Start of DATA EXTRACT

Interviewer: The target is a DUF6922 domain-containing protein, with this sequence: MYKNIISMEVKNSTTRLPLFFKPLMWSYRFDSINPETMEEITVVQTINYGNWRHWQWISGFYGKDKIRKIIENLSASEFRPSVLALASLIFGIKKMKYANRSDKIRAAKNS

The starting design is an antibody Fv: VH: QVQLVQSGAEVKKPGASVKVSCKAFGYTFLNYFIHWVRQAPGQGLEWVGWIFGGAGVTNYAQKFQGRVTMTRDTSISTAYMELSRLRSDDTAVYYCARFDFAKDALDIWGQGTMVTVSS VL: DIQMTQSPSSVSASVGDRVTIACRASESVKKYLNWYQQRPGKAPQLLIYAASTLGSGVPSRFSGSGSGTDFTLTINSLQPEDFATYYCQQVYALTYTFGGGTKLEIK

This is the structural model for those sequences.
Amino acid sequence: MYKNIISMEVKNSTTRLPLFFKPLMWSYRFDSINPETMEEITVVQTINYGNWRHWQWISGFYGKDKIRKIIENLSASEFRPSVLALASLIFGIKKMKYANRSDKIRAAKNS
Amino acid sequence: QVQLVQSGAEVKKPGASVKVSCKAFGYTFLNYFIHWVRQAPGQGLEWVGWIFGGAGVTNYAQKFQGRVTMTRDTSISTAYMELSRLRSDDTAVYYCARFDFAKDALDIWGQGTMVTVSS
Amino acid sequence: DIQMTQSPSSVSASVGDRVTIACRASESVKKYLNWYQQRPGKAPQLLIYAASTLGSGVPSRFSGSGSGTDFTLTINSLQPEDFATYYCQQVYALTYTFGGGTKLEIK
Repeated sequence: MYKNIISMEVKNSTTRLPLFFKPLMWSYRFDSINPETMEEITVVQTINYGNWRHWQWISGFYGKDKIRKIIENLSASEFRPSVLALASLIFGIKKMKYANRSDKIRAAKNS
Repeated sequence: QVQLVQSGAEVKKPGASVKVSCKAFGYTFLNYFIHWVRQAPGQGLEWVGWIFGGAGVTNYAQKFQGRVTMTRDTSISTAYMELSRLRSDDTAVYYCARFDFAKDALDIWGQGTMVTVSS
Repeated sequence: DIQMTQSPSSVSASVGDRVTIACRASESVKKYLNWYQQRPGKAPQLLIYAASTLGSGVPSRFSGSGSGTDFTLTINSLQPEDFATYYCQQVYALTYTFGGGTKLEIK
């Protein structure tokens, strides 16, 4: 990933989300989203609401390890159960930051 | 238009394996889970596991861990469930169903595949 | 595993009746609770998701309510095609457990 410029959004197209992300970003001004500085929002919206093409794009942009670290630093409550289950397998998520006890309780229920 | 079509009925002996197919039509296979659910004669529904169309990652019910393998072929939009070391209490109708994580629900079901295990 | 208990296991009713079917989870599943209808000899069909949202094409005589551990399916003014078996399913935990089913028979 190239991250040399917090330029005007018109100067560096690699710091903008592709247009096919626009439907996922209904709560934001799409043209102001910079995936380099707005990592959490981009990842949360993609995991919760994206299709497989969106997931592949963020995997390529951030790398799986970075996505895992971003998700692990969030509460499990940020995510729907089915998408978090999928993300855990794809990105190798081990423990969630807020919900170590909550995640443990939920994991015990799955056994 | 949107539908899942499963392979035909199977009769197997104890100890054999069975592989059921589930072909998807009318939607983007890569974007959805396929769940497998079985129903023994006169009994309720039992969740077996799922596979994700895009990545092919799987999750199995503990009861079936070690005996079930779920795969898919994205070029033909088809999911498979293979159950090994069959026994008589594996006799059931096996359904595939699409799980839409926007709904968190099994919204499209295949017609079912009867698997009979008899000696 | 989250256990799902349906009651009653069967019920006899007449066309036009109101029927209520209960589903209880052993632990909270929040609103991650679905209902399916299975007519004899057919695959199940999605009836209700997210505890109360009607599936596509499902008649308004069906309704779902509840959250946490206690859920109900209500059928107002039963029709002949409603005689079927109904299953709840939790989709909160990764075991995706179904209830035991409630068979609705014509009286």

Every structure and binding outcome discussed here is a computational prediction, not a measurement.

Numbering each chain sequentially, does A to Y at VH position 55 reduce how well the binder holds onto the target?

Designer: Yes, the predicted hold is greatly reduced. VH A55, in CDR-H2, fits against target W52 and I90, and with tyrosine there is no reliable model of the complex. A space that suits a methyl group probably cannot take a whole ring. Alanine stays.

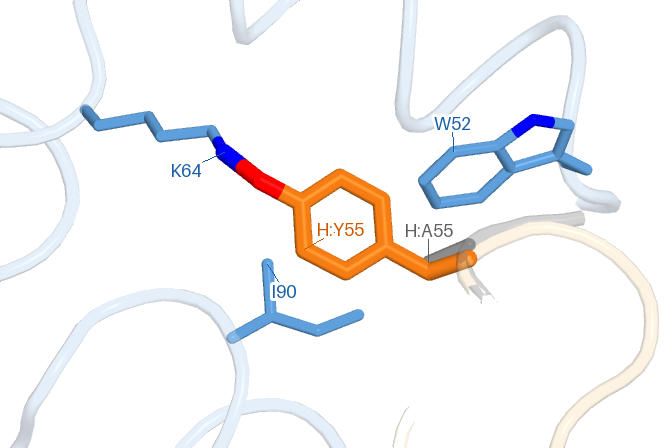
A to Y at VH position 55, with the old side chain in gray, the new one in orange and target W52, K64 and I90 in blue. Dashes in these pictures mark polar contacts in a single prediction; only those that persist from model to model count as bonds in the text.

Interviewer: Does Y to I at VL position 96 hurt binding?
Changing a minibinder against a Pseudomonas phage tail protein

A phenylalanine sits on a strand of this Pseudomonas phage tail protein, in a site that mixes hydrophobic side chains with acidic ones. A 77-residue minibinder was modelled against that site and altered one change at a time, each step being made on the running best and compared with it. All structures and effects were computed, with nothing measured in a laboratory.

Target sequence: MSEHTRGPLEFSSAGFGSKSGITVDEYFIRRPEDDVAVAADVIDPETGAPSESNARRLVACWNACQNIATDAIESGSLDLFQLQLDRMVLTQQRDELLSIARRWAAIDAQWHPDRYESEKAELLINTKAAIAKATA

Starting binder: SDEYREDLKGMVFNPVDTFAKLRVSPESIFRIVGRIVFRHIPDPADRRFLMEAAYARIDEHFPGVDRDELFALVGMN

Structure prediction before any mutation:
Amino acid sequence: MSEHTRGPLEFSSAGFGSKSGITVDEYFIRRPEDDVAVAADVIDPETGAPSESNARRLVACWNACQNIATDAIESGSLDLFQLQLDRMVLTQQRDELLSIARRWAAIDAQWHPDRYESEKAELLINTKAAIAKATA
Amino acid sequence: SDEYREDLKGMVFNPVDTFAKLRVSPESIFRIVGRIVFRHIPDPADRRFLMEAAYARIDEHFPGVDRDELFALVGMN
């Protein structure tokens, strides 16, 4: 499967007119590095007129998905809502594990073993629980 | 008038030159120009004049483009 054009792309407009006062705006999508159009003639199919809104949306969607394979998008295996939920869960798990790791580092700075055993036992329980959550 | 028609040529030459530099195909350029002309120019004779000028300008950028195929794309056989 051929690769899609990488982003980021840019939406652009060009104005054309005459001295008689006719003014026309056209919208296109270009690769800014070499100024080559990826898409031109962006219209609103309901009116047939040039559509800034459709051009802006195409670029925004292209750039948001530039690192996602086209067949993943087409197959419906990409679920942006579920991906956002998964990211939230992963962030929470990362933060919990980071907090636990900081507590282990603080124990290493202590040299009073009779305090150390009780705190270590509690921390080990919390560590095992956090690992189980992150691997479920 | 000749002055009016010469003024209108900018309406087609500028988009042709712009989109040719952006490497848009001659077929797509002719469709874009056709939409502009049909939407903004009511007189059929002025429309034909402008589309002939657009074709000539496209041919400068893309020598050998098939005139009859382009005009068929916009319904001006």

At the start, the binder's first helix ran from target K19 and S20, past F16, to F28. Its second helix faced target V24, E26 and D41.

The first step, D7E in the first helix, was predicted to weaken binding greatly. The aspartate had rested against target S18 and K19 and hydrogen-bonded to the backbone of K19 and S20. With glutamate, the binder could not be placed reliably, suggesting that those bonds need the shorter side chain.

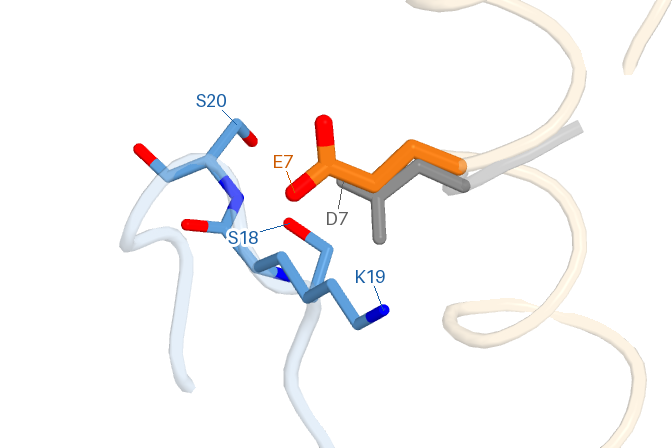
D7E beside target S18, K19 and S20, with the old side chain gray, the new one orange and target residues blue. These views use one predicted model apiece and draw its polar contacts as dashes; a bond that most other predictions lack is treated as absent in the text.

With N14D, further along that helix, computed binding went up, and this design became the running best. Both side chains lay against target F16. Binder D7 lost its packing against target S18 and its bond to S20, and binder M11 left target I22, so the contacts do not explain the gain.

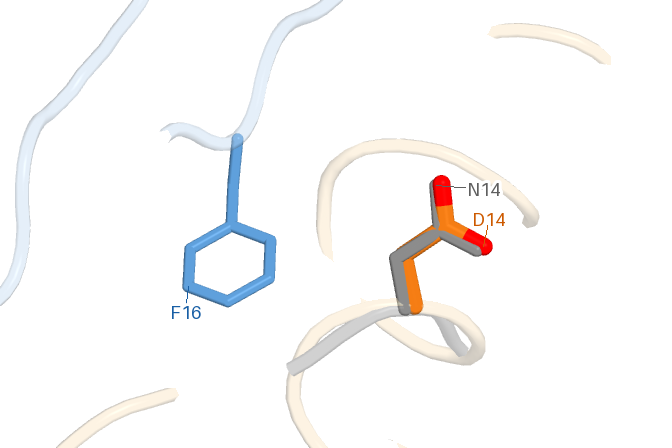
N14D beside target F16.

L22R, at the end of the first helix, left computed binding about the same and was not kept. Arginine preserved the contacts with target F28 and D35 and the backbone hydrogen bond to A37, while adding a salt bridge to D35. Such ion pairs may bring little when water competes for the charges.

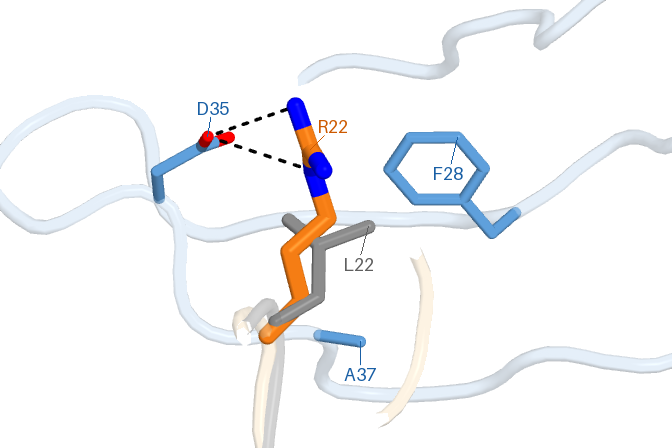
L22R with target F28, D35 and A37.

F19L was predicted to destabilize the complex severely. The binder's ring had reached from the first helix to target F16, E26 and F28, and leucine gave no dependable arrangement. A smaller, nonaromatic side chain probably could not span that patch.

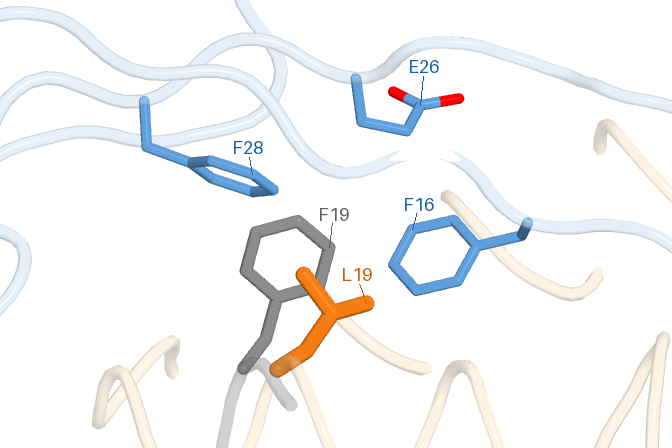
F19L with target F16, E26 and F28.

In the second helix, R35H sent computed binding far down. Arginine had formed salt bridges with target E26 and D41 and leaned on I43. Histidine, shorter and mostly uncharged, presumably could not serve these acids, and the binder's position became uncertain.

End of DATA EXTRACT

TASK TO CARRY OUT |
Scan the records above and show every line in which the word "those" occurs.

WRITTEN ANSWER |
This is the structural model for those sequences.
A to Y at VH position 55, with the old side chain in gray, the new one in orange and target W52, K64 and I90 in blue. Dashes in these pictures mark polar contacts in a single prediction; only those that persist from model to model count as bonds in the text.
The first step, D7E in the first helix, was predicted to weaken binding greatly. The aspartate had rested against target S18 and K19 and hydrogen-bonded to the backbone of K19 and S20. With glutamate, the binder could not be placed reliably, suggesting that those bonds need the shorter side chain.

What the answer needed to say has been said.